By TERRY PUGH

A ‘pangram’ is a sentence that uses all 26 letters of the English alphabet. The best-known example of a pangram is: ‘The quick brown fox jumps over the lazy dog.’

Obviously, nobody needs to employ every single letter in all their sentences. In fact, most of the time we use relatively few.

Of those 26 letters, 20 are full-time consonants and only five (‘a,’ ‘e,’ ‘i,’ ‘o’ and ‘u’) are full-time vowels. The letter ‘y’ is basically a consonant that performs part-time vowel duties as a side-hustle.

But, even though they’re a minority in the alphabet population, vowels are still pretty important. Could we communicate if one was missing?

Martensville author Dianne Young, whose many published books range from whimsical children’s tales to reflective adult essays, decided it would be fun to find out whether a particular vowel could be purposely excluded from a story and still have it make sense.

So she did exactly that.

She took a half-dozen time-honoured children’s fairy tales and re-wrote them in an entertaining way using her own illustrations. The kicker is that in each book, one vowel is conspicuously absent. (Coincidentally, because her name contains all six vowels, she also omits the excluded letter in her byline on each cover.)

“I decided to challenge myself,” said Young in an interview. “I had a few false starts, but overall, the writing part was fun. I had to come up with alternative words in lots of cases in order to stay true to the story.”

For example, in ‘Goldilocks and the Trio of Bruins’ she couldn’t use the letter ‘e’ in the story.

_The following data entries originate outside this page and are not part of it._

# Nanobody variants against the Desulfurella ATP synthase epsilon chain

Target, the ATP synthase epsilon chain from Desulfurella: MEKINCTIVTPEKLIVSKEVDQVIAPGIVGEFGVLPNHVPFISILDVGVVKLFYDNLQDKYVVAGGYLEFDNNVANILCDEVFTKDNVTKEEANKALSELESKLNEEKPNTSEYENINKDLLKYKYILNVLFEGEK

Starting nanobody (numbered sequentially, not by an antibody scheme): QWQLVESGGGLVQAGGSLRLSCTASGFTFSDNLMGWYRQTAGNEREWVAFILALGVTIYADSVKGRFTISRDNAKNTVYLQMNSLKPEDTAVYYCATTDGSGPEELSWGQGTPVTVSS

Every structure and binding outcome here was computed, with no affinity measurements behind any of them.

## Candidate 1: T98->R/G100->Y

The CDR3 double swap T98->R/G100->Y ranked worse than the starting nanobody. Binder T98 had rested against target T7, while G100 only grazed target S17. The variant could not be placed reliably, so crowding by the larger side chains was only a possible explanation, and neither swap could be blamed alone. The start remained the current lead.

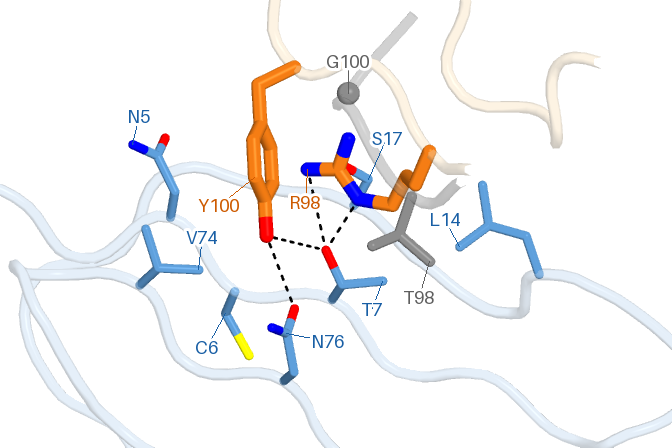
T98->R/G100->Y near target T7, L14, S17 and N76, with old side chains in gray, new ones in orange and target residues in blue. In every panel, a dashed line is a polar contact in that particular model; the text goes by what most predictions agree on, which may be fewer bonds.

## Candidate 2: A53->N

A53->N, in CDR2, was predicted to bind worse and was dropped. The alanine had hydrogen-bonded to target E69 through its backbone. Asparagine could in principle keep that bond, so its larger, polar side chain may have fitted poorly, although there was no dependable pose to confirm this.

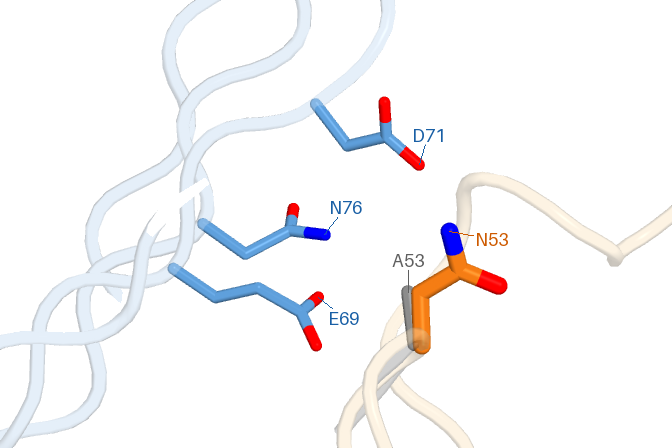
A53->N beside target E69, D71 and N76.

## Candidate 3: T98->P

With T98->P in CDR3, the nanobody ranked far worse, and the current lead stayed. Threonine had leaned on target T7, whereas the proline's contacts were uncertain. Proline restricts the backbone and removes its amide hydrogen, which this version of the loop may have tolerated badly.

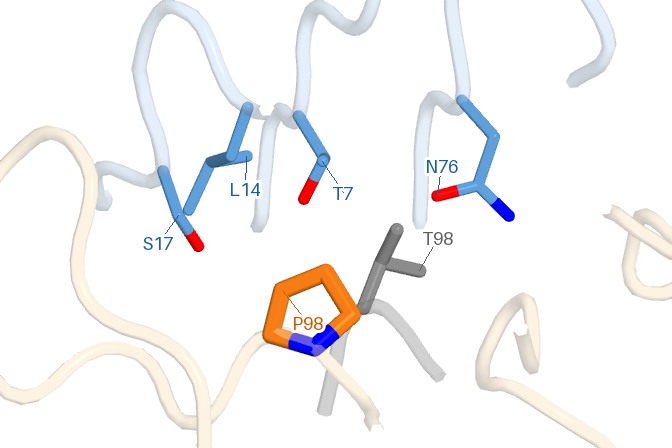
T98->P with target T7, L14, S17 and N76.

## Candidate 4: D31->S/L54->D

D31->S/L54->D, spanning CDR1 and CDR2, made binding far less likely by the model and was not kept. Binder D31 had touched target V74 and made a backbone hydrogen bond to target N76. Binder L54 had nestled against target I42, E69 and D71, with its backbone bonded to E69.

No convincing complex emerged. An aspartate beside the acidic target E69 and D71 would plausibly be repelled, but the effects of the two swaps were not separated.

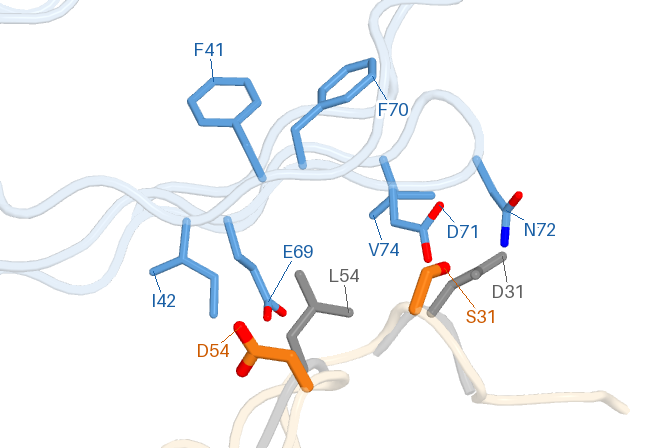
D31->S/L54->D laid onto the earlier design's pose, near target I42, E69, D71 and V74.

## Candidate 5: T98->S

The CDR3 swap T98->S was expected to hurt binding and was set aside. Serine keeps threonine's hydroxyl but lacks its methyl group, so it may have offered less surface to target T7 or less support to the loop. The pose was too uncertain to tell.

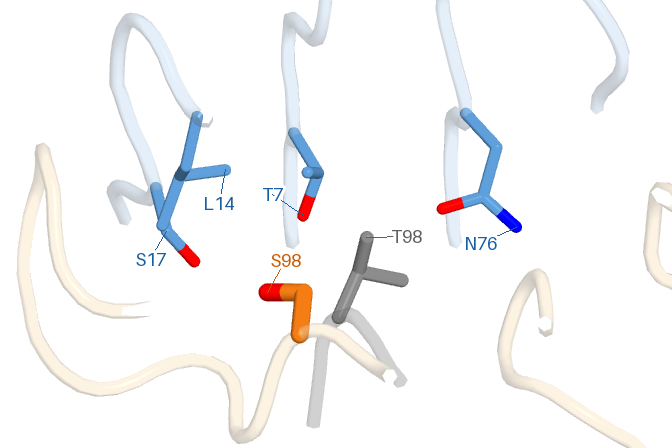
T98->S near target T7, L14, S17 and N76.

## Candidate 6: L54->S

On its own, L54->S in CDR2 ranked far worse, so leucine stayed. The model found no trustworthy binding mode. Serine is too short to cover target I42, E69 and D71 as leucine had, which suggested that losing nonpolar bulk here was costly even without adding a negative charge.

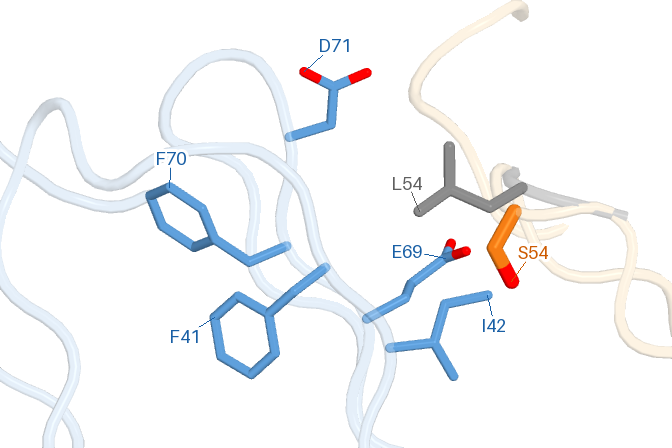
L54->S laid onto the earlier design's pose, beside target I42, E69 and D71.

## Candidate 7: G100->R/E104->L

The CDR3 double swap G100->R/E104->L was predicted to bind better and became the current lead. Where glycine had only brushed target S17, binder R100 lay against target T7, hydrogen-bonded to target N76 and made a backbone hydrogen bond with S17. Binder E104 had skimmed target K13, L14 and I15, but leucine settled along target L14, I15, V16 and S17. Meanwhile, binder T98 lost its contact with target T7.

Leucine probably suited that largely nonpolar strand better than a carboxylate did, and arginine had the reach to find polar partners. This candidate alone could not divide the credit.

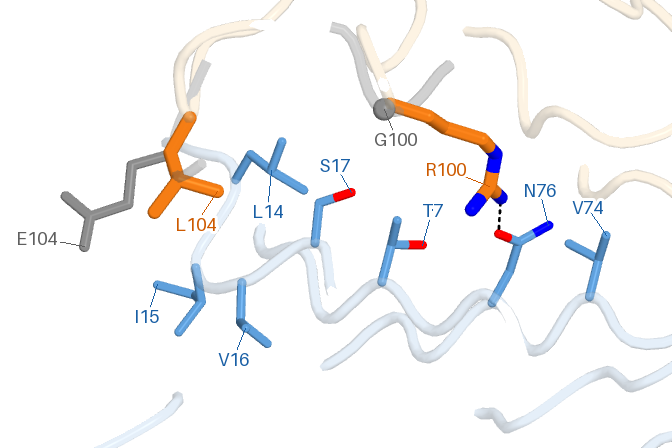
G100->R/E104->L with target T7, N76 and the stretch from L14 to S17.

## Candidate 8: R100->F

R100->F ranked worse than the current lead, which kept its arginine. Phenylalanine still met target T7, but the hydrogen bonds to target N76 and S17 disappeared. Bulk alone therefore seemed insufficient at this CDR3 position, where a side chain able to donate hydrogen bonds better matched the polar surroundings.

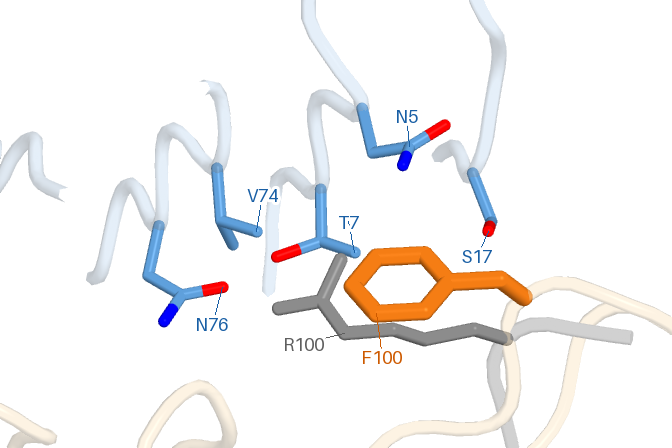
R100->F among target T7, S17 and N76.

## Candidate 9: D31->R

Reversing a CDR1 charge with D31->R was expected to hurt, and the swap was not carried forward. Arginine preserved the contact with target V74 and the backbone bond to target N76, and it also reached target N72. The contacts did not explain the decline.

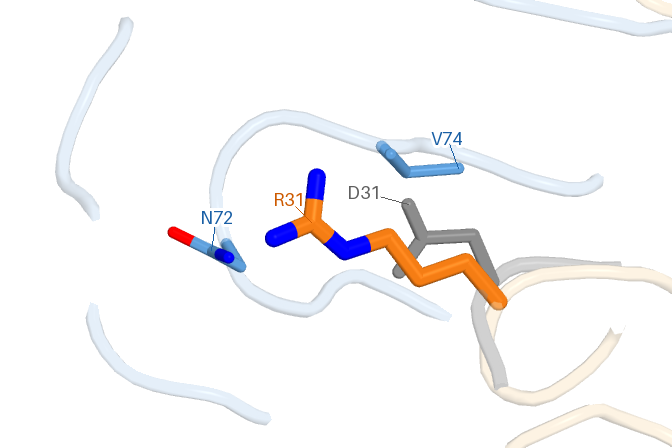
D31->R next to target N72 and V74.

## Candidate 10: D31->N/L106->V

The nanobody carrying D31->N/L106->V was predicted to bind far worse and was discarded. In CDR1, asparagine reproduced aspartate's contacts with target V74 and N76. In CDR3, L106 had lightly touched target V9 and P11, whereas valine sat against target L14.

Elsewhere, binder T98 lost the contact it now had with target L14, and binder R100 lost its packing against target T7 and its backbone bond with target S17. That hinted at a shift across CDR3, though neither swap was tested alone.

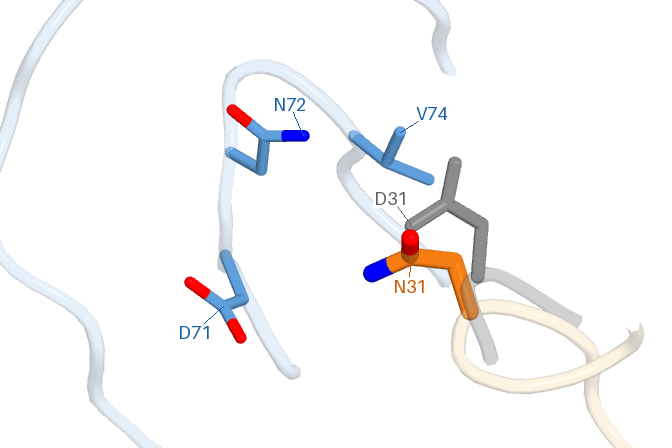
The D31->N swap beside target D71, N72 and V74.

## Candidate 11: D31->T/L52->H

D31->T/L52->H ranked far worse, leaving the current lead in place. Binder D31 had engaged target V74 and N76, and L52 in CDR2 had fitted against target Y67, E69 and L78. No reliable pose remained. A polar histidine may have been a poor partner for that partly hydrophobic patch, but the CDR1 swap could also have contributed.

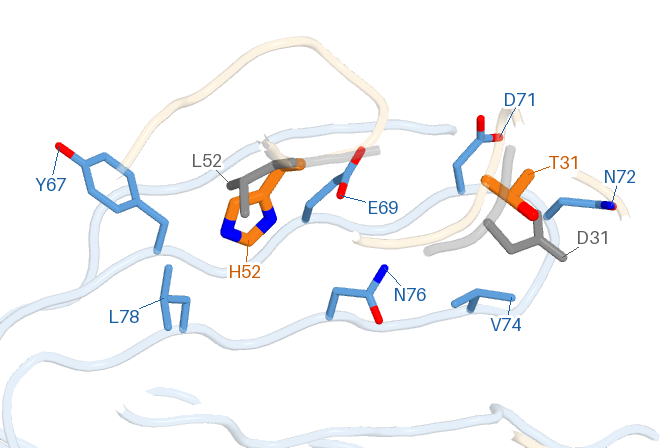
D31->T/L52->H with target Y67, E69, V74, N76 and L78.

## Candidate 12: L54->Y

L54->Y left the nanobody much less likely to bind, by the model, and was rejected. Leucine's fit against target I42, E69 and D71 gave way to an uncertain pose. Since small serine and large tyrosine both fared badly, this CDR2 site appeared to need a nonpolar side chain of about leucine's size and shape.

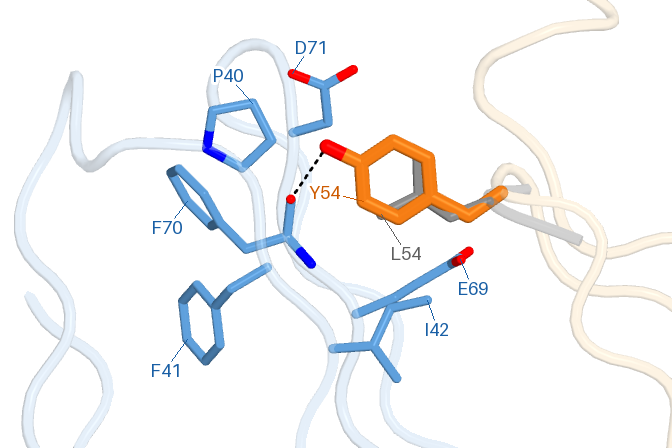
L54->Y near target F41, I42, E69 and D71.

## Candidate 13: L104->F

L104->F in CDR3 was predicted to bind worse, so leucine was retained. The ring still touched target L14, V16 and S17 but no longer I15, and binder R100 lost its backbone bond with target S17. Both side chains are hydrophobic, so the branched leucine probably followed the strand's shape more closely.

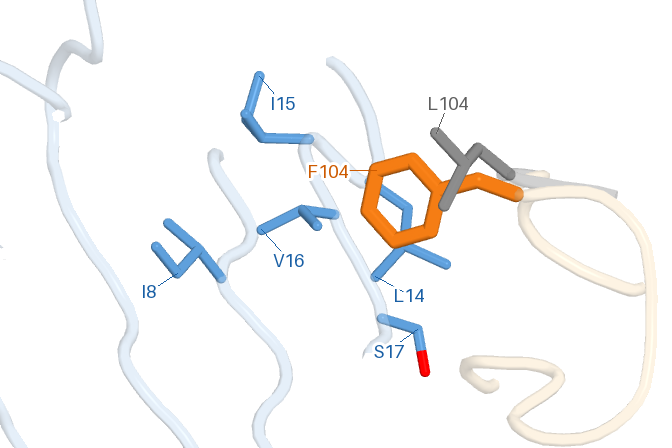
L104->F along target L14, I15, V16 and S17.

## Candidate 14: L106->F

In ‘Snow White Plus the Seven Short Guys’, the letter ‘a’ was excluded.

“I had a thesaurus handy, but mostly I came up with the different ways of wording things just by thinking about it,” she said. “Eventually, after a while it would come to me.”

Still, even after several drafts, she sometimes found a forbidden vowel had somehow wormed its way into the manuscript despite her best efforts.

“We take the letters for granted so much that we miss them hiding in plain sight,” she said. “You don’t realize how many times you want to use the word ‘the’ in a sentence. If you’re trying to write without using the letter ‘e’ then you have to come up with a different word.

“I suggested to a teacher friend of mine that this would be a great lesson on word choices for kids. Get them to rewrite a sentence or a story without using a certain vowel.

“It gets us away from using normal, everyday words, and helps to expand our vocabulary if we look for different ways to say things.”

Young said when she initially wrote the stories, she took them to her writing group for feedback.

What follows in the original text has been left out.